--- PROVIDED DATA Enclosed Below ---

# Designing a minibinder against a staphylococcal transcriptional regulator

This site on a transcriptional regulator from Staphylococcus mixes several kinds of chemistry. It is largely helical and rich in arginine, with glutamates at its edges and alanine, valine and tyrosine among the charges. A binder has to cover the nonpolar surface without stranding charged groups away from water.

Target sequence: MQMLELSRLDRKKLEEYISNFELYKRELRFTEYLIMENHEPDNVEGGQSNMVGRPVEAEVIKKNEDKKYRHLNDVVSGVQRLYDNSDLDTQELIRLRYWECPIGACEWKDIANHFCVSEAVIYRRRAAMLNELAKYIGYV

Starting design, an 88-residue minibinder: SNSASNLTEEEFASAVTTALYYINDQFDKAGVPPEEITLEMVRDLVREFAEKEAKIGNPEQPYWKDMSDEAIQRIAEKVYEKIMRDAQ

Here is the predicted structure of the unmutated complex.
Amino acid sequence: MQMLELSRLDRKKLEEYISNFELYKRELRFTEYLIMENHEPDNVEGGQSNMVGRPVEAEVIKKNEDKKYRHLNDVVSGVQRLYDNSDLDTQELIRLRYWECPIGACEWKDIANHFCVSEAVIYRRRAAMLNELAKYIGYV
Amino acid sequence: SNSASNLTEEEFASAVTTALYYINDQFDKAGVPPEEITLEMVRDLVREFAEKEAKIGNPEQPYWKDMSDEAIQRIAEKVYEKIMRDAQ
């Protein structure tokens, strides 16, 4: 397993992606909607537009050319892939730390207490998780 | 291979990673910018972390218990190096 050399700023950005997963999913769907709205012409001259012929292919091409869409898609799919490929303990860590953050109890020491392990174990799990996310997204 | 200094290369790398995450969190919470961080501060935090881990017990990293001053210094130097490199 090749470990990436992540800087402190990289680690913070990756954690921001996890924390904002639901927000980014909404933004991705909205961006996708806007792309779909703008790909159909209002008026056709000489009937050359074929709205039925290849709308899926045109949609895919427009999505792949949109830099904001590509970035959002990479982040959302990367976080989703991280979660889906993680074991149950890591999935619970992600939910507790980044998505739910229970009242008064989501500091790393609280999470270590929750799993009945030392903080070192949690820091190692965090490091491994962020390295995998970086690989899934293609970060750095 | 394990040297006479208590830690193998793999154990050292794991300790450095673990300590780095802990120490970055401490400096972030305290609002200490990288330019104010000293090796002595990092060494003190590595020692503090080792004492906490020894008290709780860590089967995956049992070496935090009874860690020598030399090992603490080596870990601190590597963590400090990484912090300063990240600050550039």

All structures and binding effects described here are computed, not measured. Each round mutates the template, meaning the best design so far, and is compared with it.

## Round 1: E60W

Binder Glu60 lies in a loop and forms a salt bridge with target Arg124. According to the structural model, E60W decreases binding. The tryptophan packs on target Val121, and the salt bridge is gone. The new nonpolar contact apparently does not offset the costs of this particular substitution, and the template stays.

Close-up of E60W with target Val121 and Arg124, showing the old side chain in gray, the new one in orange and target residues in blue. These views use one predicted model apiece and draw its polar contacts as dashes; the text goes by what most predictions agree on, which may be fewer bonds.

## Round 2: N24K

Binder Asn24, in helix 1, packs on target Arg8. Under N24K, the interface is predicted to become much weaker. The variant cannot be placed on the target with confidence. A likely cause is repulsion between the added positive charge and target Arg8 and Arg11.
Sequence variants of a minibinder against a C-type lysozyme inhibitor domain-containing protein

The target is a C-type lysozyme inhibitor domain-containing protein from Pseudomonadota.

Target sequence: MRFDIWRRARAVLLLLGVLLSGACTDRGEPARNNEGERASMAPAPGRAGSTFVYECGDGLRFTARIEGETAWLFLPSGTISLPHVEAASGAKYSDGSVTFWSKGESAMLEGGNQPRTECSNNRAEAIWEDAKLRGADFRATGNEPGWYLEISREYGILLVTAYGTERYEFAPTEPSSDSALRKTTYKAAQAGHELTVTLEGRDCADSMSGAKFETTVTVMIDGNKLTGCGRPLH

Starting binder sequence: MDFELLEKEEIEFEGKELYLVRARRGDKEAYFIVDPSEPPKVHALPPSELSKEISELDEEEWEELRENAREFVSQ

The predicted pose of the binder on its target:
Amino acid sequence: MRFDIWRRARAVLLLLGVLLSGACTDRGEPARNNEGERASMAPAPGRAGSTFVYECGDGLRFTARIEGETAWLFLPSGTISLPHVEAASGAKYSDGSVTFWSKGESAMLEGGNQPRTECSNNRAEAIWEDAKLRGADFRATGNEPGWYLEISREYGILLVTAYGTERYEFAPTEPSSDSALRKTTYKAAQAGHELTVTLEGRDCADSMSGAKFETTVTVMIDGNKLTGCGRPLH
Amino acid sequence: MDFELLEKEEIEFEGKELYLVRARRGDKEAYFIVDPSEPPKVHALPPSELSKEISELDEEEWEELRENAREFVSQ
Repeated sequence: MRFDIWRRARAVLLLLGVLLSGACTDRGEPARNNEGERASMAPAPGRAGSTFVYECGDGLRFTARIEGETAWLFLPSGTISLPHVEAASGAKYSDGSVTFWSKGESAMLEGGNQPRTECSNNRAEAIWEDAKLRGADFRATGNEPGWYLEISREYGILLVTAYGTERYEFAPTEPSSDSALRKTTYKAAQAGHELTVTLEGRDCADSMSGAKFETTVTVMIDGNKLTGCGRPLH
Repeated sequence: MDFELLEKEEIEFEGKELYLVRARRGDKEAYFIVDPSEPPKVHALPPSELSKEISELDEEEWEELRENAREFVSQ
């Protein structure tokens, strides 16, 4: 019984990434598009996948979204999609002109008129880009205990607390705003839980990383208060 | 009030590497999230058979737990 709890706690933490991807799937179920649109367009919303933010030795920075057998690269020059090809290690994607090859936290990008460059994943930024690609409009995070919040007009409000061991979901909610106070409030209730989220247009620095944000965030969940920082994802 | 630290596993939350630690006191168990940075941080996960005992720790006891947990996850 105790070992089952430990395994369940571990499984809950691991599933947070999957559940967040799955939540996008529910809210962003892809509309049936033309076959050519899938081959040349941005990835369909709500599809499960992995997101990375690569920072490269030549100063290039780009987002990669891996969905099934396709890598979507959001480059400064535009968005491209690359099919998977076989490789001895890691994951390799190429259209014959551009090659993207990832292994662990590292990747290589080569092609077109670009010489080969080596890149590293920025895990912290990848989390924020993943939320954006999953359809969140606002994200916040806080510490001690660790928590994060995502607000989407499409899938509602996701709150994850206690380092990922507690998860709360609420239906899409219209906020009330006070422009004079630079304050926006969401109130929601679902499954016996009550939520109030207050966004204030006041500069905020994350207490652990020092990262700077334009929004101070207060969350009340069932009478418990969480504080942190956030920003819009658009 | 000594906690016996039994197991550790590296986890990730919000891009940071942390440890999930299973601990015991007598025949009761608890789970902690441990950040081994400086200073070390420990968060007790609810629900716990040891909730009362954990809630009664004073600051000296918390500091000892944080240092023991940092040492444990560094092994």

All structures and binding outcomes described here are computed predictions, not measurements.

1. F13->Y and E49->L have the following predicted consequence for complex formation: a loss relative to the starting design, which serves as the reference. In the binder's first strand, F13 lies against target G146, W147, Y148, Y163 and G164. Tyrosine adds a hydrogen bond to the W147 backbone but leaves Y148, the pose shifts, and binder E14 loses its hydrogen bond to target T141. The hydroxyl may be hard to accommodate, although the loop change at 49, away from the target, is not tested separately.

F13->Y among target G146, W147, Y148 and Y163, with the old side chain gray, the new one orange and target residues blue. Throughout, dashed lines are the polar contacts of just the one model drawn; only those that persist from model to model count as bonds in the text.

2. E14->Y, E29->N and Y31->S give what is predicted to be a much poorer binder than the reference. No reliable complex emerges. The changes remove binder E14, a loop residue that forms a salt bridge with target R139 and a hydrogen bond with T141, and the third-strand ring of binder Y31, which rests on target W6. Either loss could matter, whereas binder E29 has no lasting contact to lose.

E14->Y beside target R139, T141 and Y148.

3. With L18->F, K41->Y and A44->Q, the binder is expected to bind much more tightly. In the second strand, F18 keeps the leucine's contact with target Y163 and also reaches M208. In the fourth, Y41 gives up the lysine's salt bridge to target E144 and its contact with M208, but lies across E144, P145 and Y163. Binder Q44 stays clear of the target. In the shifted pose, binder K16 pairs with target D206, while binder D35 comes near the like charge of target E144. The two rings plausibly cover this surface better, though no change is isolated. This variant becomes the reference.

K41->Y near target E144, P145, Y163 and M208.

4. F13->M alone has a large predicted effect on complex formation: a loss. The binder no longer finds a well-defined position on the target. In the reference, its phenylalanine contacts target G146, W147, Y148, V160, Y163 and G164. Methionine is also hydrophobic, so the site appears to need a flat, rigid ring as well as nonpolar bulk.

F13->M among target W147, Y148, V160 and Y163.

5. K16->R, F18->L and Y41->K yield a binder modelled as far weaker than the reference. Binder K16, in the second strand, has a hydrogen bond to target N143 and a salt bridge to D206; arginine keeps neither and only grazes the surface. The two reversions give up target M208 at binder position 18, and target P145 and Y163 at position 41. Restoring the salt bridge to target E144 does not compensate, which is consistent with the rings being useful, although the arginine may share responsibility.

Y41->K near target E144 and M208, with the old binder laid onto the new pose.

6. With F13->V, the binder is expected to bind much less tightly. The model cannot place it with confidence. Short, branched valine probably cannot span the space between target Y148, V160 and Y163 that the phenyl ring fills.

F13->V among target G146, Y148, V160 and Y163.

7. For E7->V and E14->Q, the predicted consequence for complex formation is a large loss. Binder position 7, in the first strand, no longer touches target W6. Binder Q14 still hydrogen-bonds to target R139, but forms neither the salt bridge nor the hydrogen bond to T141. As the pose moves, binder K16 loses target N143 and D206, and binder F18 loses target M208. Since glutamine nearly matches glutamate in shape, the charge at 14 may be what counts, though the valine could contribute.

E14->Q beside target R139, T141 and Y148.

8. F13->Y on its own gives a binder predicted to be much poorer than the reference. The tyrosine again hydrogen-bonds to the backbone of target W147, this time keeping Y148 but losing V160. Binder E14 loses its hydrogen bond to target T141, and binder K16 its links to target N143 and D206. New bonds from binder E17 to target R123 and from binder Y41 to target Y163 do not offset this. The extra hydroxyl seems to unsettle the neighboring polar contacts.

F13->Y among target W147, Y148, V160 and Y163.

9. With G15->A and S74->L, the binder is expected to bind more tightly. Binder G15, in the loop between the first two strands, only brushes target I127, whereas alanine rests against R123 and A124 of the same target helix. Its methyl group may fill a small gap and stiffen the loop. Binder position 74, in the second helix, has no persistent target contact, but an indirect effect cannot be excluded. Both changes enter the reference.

--- End of Enclosed PROVIDED DATA ---

#### ASSIGNMENT
Starting at the line that has "## Round 1: E60W" and ending at the line that has "Binder Glu60 lies", please write out the lines above exactly, leaving out all others.

#### RESULT
## Round 1: E60W

Binder Glu60 lies in a loop and forms a salt bridge with target Arg124. According to the structural model, E60W decreases binding. The tryptophan packs on target Val121, and the salt bridge is gone. The new nonpolar contact apparently does not offset the costs of this particular substitution, and the template stays.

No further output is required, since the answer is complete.